What needs to be done
The answer is the line with "Prediction: Yes, much" and every line after it to the end of the listing, retyped exactly. Pictures do not belong in it.
### Provided information
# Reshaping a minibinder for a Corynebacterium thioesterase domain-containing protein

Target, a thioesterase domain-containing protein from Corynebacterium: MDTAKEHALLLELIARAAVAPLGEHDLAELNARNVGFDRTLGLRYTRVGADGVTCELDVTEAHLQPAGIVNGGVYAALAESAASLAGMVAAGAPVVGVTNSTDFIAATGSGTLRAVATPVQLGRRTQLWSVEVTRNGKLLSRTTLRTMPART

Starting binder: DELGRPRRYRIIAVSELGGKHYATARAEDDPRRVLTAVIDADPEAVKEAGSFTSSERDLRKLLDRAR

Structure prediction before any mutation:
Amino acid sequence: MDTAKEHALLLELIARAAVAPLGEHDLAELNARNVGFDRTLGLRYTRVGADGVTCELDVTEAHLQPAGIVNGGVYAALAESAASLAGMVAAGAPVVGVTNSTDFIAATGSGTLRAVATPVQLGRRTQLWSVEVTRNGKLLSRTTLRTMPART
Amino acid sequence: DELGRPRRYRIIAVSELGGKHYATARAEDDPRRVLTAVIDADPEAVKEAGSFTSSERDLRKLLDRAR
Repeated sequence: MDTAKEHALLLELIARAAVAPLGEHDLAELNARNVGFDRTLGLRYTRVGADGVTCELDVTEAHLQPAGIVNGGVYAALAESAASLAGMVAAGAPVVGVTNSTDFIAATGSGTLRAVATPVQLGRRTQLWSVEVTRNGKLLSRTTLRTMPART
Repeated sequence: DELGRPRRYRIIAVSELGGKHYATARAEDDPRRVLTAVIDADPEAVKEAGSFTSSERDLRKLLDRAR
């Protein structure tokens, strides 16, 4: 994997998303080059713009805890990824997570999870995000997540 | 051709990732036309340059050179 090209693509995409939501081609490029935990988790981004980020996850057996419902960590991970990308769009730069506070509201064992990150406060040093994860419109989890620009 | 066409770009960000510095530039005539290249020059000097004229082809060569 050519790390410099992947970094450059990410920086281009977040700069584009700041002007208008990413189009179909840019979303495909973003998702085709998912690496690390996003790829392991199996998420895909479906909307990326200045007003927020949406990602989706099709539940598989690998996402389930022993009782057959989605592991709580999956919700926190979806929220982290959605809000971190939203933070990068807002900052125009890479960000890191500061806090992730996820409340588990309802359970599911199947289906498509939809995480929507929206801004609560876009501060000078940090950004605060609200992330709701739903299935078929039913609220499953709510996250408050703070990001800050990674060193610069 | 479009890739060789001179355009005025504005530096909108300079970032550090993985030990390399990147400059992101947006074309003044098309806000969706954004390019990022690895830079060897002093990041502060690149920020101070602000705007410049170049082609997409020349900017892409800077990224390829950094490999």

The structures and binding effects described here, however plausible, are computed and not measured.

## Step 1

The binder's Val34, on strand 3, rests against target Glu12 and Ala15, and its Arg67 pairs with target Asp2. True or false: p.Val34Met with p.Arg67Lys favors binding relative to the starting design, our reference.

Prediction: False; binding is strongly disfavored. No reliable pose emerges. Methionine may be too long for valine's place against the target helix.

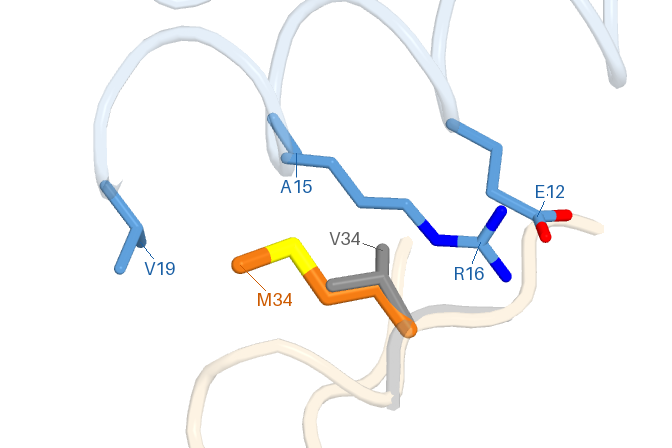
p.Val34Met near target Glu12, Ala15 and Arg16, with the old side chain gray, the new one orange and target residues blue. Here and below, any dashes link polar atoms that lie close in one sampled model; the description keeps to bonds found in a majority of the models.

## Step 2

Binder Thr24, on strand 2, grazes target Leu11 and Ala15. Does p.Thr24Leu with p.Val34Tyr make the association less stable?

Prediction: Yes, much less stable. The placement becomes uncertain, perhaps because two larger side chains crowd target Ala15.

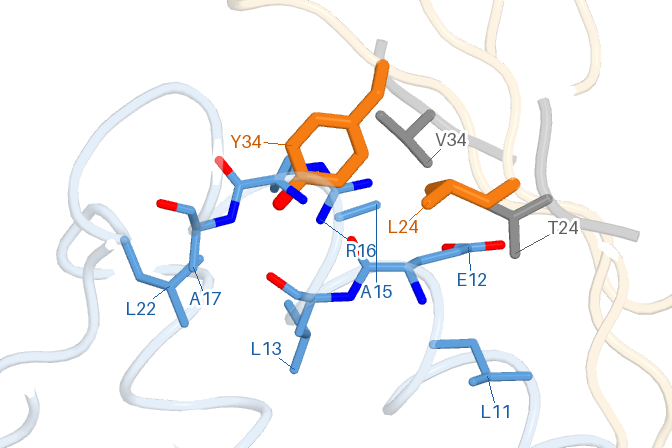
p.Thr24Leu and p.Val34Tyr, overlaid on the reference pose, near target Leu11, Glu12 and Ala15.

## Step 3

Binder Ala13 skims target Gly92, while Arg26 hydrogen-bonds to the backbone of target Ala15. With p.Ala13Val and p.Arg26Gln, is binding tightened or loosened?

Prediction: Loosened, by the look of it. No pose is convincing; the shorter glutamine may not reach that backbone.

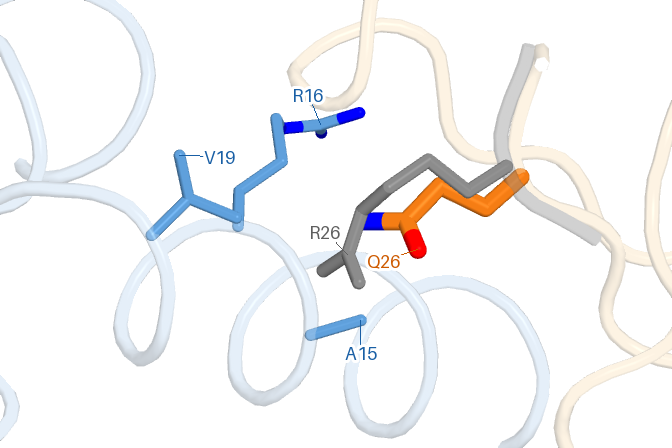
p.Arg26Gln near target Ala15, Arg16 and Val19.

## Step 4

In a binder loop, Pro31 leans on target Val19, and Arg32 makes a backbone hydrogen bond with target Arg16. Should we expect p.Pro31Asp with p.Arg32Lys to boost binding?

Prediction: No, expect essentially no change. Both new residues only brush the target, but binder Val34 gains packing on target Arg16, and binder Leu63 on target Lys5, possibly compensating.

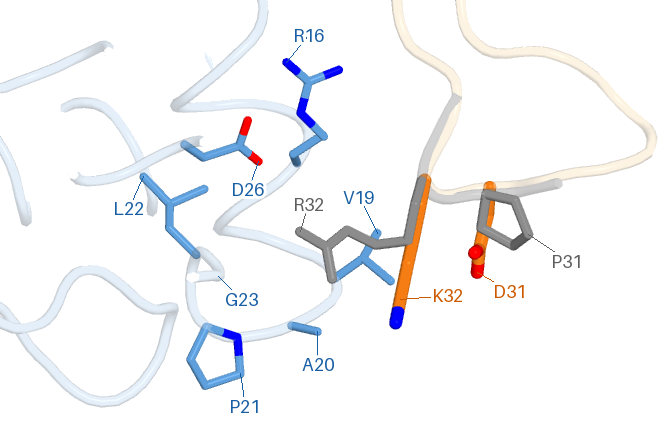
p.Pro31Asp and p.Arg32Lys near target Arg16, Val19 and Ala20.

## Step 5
######
Solution
Prediction: Yes, much less stable. The placement becomes uncertain, perhaps because two larger side chains crowd target Ala15.

p.Thr24Leu and p.Val34Tyr, overlaid on the reference pose, near target Leu11, Glu12 and Ala15.

## Step 3

Binder Ala13 skims target Gly92, while Arg26 hydrogen-bonds to the backbone of target Ala15. With p.Ala13Val and p.Arg26Gln, is binding tightened or loosened?

Prediction: Loosened, by the look of it. No pose is convincing; the shorter glutamine may not reach that backbone.

p.Arg26Gln near target Ala15, Arg16 and Val19.

## Step 4

In a binder loop, Pro31 leans on target Val19, and Arg32 makes a backbone hydrogen bond with target Arg16. Should we expect p.Pro31Asp with p.Arg32Lys to boost binding?

Prediction: No, expect essentially no change. Both new residues only brush the target, but binder Val34 gains packing on target Arg16, and binder Leu63 on target Lys5, possibly compensating.

p.Pro31Asp and p.Arg32Lys near target Arg16, Val19 and Ala20.

## Step 5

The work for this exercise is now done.